In the records below, count each line where the word "chain" appears, and reply with that number only.
-------- ENTRIES PROVIDED --------
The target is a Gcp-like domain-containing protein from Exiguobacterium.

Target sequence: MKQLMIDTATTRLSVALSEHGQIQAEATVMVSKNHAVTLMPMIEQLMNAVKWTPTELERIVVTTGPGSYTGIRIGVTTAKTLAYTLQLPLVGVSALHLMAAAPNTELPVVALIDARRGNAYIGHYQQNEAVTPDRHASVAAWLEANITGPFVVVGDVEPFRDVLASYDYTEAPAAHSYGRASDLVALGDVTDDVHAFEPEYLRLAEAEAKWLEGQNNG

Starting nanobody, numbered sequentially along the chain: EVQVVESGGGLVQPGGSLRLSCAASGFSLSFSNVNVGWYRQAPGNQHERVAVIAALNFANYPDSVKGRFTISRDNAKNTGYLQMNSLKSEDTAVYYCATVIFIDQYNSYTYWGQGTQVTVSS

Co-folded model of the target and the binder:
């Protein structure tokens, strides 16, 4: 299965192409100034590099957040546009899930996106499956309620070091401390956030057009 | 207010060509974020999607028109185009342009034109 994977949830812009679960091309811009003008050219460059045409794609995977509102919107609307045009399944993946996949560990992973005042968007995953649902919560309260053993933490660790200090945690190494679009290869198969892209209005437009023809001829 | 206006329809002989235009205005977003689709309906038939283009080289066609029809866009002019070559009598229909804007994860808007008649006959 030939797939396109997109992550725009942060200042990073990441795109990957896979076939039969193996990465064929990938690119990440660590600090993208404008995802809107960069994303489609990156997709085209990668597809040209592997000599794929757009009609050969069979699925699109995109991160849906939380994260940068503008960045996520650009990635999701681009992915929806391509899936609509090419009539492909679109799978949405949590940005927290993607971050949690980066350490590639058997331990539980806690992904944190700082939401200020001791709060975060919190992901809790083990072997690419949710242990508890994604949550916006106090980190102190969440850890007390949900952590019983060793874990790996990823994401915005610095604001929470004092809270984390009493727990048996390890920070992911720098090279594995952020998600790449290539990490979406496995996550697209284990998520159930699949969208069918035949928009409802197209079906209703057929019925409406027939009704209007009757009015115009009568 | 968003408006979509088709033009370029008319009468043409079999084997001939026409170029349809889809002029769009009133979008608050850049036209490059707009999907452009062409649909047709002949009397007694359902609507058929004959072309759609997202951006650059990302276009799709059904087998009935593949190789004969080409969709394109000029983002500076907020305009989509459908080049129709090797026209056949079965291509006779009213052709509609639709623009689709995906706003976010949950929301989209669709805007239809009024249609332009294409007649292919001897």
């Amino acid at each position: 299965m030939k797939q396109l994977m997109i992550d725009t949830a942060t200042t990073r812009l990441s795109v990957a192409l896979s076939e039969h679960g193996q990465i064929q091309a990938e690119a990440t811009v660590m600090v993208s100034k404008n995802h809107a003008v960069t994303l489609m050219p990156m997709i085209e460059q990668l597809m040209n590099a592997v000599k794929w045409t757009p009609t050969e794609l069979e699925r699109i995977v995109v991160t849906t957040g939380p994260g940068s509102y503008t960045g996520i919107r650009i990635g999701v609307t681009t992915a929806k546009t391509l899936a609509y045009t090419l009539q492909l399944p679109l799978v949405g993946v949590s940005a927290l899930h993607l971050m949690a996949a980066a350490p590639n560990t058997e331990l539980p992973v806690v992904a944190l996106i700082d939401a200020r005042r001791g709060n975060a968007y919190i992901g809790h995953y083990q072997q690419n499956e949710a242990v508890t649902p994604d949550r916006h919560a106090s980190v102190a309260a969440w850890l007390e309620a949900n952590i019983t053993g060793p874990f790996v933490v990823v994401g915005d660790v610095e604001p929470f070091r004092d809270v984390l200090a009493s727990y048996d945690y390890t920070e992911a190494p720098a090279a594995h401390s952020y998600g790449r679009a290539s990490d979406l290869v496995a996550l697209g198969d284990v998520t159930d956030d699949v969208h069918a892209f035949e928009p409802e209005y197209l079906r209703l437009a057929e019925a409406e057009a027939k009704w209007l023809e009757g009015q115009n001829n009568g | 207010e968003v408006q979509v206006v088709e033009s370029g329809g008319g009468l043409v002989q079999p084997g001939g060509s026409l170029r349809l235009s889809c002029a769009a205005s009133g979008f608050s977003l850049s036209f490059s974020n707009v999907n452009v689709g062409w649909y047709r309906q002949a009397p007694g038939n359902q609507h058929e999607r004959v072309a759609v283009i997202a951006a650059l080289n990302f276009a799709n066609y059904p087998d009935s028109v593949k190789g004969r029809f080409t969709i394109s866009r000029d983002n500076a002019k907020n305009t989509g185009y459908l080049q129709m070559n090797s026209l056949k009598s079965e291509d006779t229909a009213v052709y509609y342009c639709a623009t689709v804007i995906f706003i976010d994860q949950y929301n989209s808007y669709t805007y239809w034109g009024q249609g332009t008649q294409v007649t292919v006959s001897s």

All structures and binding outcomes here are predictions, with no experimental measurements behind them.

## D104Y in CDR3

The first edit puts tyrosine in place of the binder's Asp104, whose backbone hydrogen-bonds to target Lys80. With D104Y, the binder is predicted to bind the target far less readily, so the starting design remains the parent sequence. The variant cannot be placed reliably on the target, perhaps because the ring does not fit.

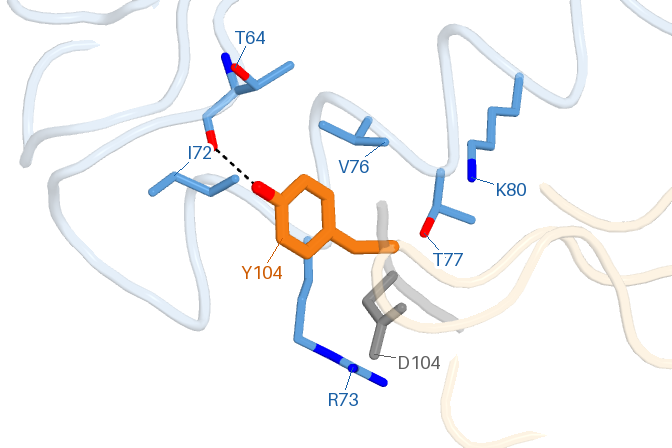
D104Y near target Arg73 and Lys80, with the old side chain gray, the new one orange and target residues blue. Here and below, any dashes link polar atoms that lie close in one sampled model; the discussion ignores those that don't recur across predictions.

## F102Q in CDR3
--------
» **RESULT OF THE TASK**: 2